For the test if we're calling a versioned function, we just "continue". e will be non-null and thus we use e->next_caller to set e for the next iteration.

If the test for calling a versioned function falls, we set e_next to e->next_caller, then later set e to NULL. That results in using e_next to set e for the next iteration. But e_next was initialized to e->next_caller.

So why not just write the loop increment as e = e->next-caller?



+    {
+      tree resolver_decl;
+      tree idecl;
+      tree decl;
+      gimple *call = e->call_stmt;
+      struct cgraph_node *inode;
+
+      /* Checking if call of function is call of versioned function.
+        Versioned function are not inlined, so there is no need to
+        check for inline.  */
This comment doesn't parse well.  Perhaps:

/* Check if this is a call to a versioned function.  Verisoned
   fucntions are not inlined, so there is no need to check for that.  */


+
+/* If the function in NODE has multiple target attribute with multiple fields,
+   create the appropriate clone for each field.  */
+
+static bool
+expand_target_clones (struct cgraph_node *node)
So this is probably getting a little large. Can we look to refactor it a little? It's not a huge deal and there's certainly code in GCC that is far worse, but it just feels like there's enough going on in this code that there ought to be 2-3 helpers for the larger chunks of work going on inside this code.
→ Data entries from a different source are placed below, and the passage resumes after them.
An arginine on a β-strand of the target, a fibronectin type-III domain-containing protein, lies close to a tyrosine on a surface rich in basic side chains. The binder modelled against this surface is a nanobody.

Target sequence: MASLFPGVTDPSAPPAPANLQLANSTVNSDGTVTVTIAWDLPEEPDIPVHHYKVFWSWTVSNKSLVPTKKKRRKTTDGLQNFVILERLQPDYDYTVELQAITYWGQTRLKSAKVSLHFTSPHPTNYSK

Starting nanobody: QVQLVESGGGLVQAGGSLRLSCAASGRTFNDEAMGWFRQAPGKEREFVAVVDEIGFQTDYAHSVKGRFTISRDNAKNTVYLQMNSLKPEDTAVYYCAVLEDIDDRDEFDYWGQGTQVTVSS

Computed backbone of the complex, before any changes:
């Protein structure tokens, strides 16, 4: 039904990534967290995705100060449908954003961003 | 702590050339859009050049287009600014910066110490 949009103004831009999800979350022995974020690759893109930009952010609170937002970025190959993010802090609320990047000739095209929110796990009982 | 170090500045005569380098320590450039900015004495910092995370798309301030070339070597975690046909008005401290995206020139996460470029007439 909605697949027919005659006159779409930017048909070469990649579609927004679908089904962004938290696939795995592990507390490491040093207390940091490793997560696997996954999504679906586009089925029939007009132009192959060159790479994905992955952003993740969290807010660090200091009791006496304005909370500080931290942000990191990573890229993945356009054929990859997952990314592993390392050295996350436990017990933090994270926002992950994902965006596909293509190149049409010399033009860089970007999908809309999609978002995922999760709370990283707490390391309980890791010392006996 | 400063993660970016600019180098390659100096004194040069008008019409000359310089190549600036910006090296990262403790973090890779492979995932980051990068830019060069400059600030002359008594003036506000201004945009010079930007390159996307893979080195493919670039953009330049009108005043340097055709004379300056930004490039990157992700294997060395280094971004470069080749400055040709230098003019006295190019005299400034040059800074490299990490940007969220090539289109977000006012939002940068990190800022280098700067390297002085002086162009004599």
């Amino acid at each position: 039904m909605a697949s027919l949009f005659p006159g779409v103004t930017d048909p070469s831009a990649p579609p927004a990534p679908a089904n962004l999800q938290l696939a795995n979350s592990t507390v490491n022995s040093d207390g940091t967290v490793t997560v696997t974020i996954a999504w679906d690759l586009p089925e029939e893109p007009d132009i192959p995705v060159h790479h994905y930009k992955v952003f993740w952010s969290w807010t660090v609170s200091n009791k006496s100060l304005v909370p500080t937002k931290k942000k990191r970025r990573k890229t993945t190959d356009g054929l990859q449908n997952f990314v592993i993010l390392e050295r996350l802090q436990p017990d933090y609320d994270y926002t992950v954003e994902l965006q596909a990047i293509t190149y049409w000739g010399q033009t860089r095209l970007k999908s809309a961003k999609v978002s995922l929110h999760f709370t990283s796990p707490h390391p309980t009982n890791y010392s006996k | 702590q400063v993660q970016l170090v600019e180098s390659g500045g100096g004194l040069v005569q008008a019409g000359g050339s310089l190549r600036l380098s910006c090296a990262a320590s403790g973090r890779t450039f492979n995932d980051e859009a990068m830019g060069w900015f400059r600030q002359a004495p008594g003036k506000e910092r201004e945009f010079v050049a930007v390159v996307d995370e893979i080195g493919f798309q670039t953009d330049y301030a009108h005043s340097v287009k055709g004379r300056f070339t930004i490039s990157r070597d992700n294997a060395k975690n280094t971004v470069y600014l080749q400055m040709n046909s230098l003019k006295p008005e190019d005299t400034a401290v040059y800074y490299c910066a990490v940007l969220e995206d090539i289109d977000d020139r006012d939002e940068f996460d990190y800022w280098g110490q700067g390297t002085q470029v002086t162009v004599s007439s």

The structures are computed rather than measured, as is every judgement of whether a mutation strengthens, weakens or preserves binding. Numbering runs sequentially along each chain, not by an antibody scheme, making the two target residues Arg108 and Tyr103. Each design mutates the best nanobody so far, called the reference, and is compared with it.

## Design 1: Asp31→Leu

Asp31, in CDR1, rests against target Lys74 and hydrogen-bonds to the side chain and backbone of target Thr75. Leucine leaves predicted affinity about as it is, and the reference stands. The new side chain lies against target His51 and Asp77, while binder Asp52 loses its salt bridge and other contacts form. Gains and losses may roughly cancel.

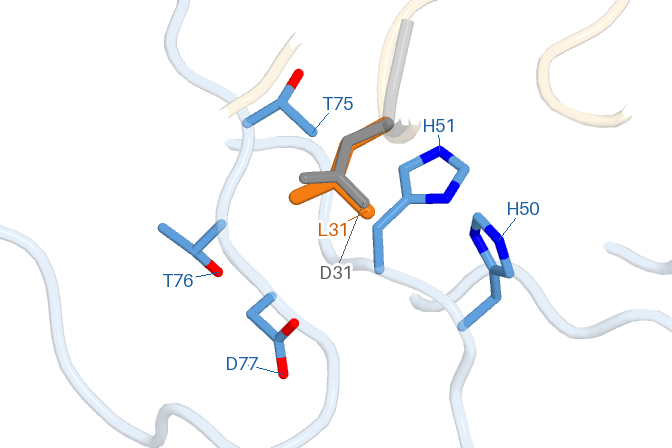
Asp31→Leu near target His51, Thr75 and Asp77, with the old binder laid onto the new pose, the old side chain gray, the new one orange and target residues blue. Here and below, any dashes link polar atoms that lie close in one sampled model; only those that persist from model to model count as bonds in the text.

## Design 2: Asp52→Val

The first is the attribute parsing. The second is creation of the nodes, and the final would be munging the name and attributes on the clones.

I'm slightly concerned with using the pretty printer to build up the new name. Is there precedent for this anywhere else in GCC?
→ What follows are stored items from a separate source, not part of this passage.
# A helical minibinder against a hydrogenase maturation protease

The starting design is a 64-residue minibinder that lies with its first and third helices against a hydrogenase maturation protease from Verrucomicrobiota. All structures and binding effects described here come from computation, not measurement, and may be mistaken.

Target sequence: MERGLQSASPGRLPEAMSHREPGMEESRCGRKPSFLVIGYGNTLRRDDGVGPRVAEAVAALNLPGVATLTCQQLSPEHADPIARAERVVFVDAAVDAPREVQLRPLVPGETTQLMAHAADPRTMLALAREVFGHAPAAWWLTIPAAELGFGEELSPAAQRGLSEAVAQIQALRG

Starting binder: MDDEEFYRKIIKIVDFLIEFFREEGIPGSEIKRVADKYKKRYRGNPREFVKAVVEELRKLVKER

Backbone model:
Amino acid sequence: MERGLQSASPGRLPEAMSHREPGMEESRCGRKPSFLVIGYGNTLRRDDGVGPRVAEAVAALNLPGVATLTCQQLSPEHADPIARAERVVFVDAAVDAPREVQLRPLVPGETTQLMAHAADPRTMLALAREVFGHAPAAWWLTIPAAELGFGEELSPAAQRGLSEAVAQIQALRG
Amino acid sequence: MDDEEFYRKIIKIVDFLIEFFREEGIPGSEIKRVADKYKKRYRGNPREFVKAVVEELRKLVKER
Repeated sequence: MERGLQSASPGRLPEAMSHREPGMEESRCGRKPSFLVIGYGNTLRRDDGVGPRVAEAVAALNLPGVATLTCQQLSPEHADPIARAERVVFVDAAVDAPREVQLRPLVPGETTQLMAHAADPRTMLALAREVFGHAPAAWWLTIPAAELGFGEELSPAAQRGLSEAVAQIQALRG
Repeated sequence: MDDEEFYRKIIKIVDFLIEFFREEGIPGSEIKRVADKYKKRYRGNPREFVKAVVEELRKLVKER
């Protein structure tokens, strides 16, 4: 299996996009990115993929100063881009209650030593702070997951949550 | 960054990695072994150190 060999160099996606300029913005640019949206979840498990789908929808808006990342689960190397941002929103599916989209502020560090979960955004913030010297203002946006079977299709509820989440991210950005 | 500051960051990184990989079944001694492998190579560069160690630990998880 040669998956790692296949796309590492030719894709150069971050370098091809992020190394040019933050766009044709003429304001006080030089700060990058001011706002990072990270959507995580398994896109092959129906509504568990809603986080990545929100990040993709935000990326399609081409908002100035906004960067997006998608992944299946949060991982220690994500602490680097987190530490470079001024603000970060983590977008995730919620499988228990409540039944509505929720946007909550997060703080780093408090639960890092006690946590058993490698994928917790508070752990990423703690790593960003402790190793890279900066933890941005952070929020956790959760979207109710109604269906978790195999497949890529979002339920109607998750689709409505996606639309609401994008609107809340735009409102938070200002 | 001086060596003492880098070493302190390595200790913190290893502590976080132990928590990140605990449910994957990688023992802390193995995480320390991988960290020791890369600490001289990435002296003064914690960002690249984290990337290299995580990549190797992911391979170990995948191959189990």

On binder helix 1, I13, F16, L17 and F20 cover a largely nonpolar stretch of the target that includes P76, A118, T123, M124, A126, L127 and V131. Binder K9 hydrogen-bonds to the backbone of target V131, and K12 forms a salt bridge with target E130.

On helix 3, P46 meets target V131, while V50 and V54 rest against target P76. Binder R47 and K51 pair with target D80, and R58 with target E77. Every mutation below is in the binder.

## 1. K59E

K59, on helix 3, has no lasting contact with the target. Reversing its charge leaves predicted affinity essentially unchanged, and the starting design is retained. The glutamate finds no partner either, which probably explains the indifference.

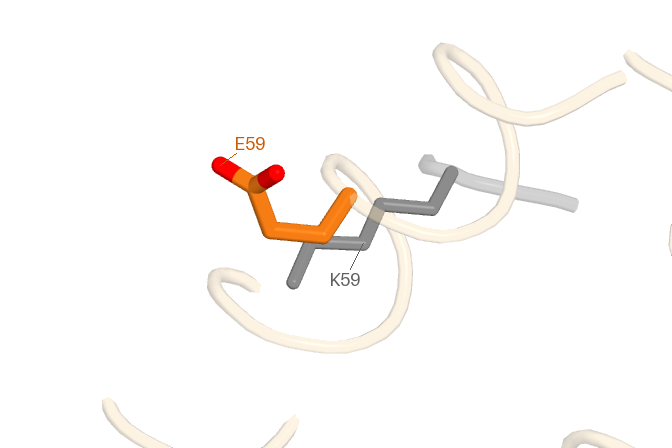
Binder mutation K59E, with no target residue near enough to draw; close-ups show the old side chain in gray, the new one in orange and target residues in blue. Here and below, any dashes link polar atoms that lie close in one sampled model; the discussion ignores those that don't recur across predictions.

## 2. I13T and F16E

When creating the munged name, don't you also have to make sure that other symbols that aren't supported for names don't sneak through? I see that you replace = and -, but you'd need to replace any symbol that could possibly be used in an option, but which isn't allowed in a function name at the assembler level. I'd be worried about anything that might possibly be seen as an operator by the assembler, '.', and possibly others.

Also, please double check indentation of that function. In particular the code after the if-then-else (node->definition) looks like it's indented too far.

I think this is pretty close, but does need another iteration. Now that we've moved past the interactions with IPA question and have fairly carefully looked at the rest of the patch, I don't think subsequent reviews will take much time at all.